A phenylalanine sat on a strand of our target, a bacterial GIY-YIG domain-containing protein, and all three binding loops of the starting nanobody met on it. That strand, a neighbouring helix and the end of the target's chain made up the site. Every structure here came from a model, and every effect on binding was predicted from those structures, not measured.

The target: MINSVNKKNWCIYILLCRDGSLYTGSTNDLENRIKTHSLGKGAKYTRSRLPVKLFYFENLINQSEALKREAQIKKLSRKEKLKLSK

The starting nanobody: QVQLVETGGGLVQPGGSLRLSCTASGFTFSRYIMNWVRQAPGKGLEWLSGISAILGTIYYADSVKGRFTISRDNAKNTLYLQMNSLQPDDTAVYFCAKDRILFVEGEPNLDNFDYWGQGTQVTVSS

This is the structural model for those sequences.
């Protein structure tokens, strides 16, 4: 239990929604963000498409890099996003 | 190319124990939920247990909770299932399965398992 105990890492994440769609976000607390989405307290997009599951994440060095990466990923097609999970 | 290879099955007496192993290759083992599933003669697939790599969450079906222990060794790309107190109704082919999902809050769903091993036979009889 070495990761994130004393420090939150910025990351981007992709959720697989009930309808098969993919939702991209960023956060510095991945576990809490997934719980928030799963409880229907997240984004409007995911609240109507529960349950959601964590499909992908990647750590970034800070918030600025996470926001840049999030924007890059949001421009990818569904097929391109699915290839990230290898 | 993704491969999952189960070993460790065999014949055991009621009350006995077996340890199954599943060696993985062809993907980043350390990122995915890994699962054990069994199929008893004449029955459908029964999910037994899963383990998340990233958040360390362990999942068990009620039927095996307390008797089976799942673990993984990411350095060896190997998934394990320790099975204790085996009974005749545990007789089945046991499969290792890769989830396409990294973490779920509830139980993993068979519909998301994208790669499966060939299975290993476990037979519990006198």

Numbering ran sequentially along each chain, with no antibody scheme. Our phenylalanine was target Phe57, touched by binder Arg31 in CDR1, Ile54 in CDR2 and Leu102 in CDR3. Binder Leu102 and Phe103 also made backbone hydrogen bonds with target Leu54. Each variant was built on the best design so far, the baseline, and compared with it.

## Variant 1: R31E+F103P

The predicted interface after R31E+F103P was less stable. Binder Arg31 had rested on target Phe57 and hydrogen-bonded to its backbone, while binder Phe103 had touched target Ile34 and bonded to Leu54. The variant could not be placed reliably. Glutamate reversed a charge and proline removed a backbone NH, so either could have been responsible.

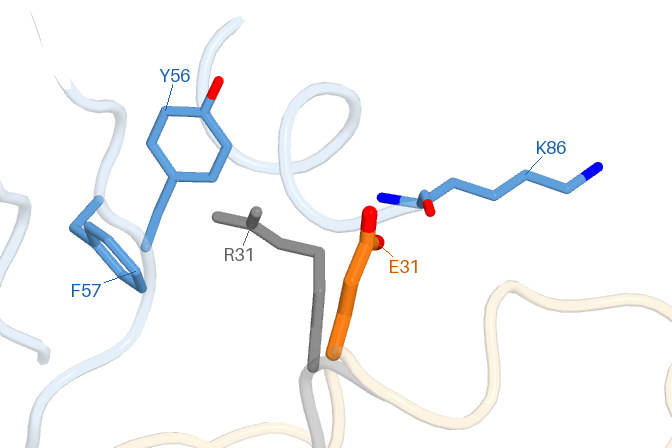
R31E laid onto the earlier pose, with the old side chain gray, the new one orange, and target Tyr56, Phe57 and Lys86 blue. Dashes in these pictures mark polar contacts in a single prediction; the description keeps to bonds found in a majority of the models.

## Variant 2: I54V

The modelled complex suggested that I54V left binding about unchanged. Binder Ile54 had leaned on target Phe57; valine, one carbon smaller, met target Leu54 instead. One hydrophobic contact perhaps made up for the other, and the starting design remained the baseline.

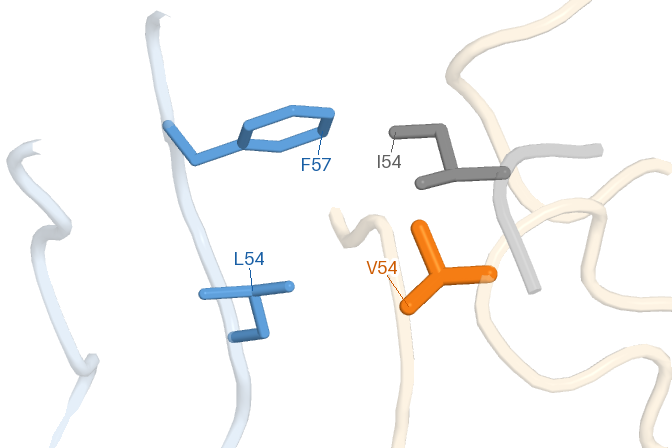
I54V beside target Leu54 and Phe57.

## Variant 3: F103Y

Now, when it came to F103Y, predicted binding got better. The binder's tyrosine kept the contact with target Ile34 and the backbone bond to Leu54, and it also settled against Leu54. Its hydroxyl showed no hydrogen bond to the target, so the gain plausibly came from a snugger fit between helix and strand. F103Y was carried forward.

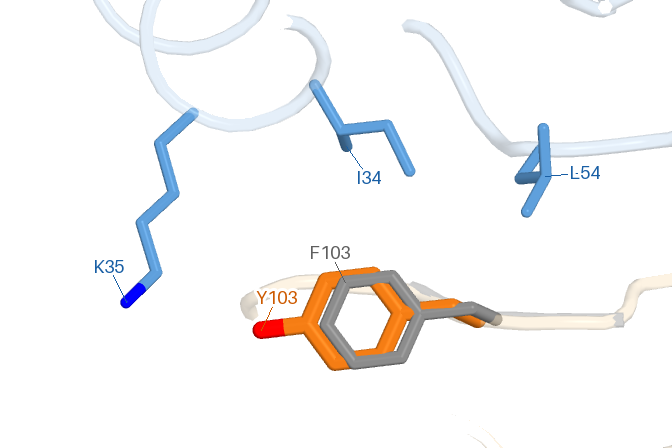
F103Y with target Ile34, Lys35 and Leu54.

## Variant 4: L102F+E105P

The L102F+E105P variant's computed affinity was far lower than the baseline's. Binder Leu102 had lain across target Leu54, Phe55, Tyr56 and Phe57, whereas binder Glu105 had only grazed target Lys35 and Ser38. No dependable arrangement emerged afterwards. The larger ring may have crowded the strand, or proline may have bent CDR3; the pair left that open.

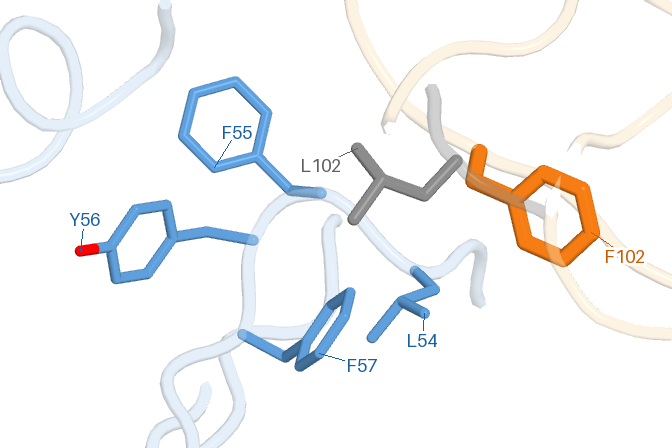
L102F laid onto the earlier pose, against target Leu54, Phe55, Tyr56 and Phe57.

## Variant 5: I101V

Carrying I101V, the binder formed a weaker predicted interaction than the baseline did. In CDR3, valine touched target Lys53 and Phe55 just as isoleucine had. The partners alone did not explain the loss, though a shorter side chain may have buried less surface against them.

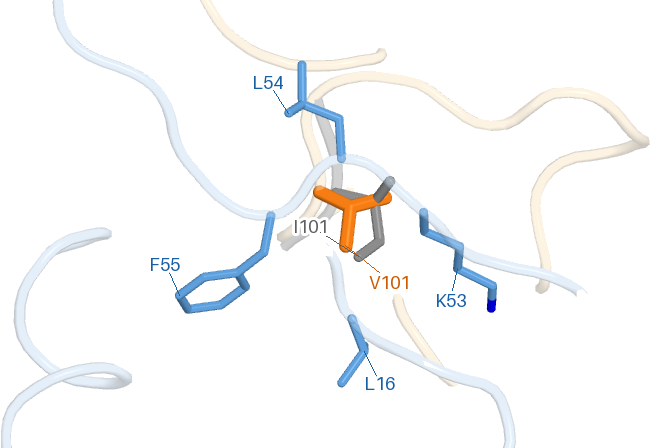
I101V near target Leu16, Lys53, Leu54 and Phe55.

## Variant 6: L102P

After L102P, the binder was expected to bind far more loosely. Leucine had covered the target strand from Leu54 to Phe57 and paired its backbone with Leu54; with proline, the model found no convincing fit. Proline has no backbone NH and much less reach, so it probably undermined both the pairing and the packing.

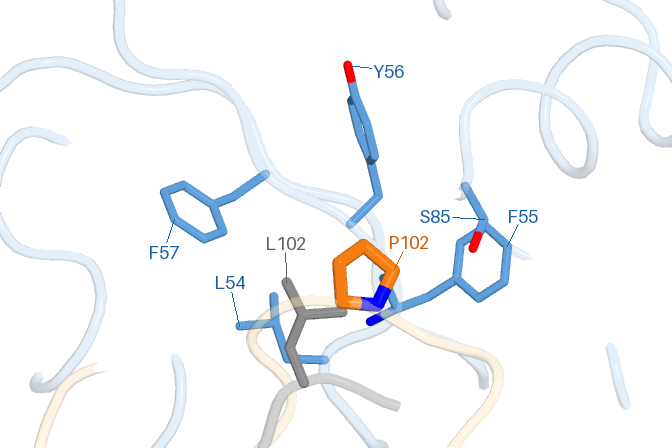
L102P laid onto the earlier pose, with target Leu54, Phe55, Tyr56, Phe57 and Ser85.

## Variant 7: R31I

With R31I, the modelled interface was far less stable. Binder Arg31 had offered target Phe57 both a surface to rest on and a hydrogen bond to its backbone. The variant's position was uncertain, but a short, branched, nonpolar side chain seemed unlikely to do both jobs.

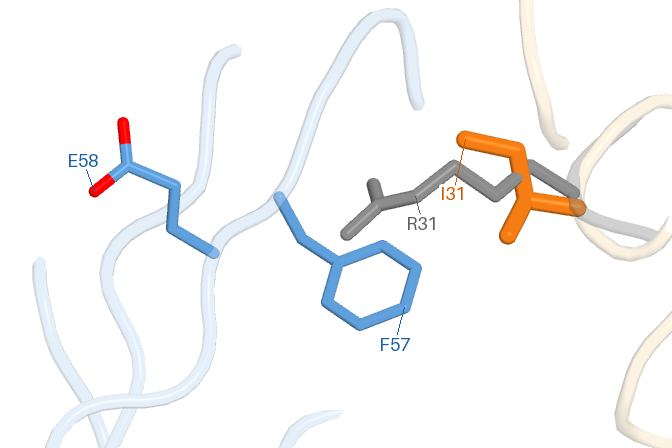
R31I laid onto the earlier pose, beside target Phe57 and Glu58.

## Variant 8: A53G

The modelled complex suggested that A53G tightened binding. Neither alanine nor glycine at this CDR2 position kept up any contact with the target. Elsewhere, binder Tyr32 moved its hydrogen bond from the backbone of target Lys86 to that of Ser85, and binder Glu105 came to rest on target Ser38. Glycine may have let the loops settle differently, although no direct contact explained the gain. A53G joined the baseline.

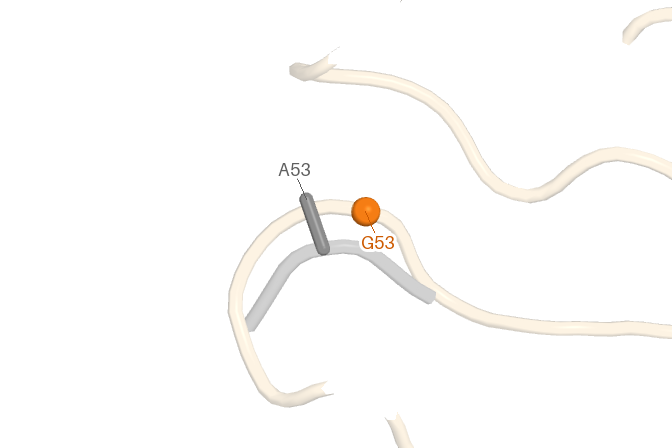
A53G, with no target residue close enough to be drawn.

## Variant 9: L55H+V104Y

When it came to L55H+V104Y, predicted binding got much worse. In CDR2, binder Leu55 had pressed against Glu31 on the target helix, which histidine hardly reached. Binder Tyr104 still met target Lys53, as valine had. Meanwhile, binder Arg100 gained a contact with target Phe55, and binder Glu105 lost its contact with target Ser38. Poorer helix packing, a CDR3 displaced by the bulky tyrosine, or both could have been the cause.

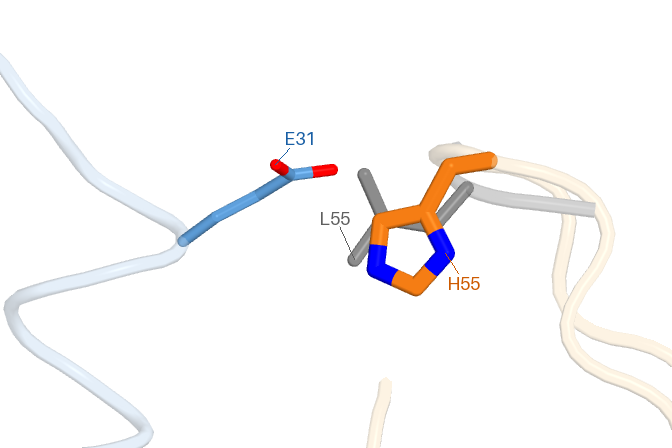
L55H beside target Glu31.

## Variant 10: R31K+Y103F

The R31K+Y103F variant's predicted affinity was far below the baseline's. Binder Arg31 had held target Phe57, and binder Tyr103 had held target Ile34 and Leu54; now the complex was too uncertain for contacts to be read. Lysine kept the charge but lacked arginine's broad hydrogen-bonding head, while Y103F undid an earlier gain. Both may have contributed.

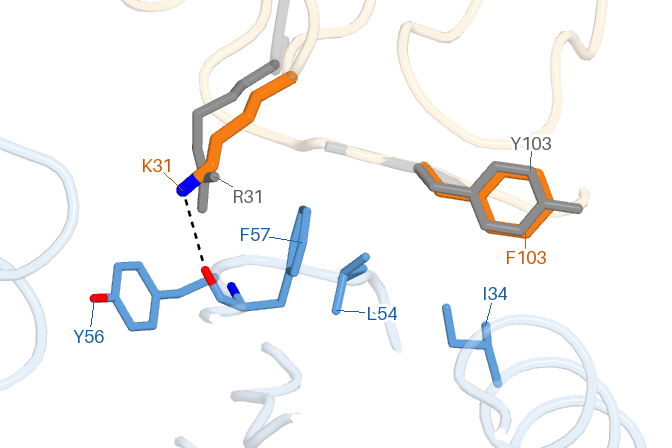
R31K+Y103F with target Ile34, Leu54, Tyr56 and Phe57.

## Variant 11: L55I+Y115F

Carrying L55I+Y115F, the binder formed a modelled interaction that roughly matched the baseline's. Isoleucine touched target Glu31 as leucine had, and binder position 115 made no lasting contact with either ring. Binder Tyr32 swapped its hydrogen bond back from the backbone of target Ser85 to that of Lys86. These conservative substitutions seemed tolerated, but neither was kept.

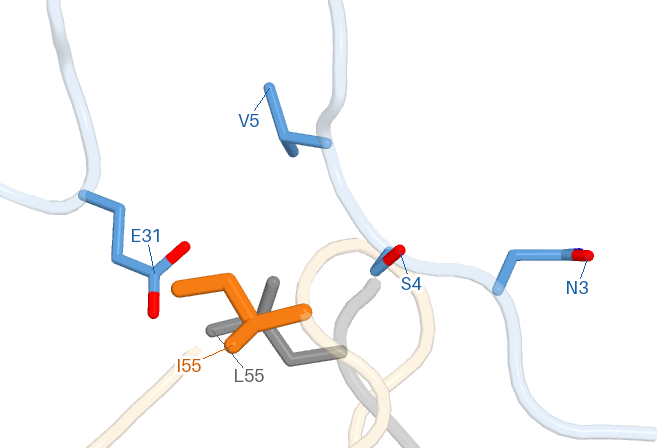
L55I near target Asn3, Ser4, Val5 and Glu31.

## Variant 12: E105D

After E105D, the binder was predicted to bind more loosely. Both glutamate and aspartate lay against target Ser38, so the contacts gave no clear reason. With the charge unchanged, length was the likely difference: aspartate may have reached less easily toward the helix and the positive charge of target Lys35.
+++
What you are asked to do:
In the records above, find the line containing "The modelled complex suggested that A53G" and the line containing "## Variant 10: R31K+Y103F", then give both of them again word for word along with every line between. Omit any pictures.

Solution to the problem:
The modelled complex suggested that A53G tightened binding. Neither alanine nor glycine at this CDR2 position kept up any contact with the target. Elsewhere, binder Tyr32 moved its hydrogen bond from the backbone of target Lys86 to that of Ser85, and binder Glu105 came to rest on target Ser38. Glycine may have let the loops settle differently, although no direct contact explained the gain. A53G joined the baseline.

A53G, with no target residue close enough to be drawn.

## Variant 9: L55H+V104Y

When it came to L55H+V104Y, predicted binding got much worse. In CDR2, binder Leu55 had pressed against Glu31 on the target helix, which histidine hardly reached. Binder Tyr104 still met target Lys53, as valine had. Meanwhile, binder Arg100 gained a contact with target Phe55, and binder Glu105 lost its contact with target Ser38. Poorer helix packing, a CDR3 displaced by the bulky tyrosine, or both could have been the cause.

L55H beside target Glu31.

## Variant 10: R31K+Y103F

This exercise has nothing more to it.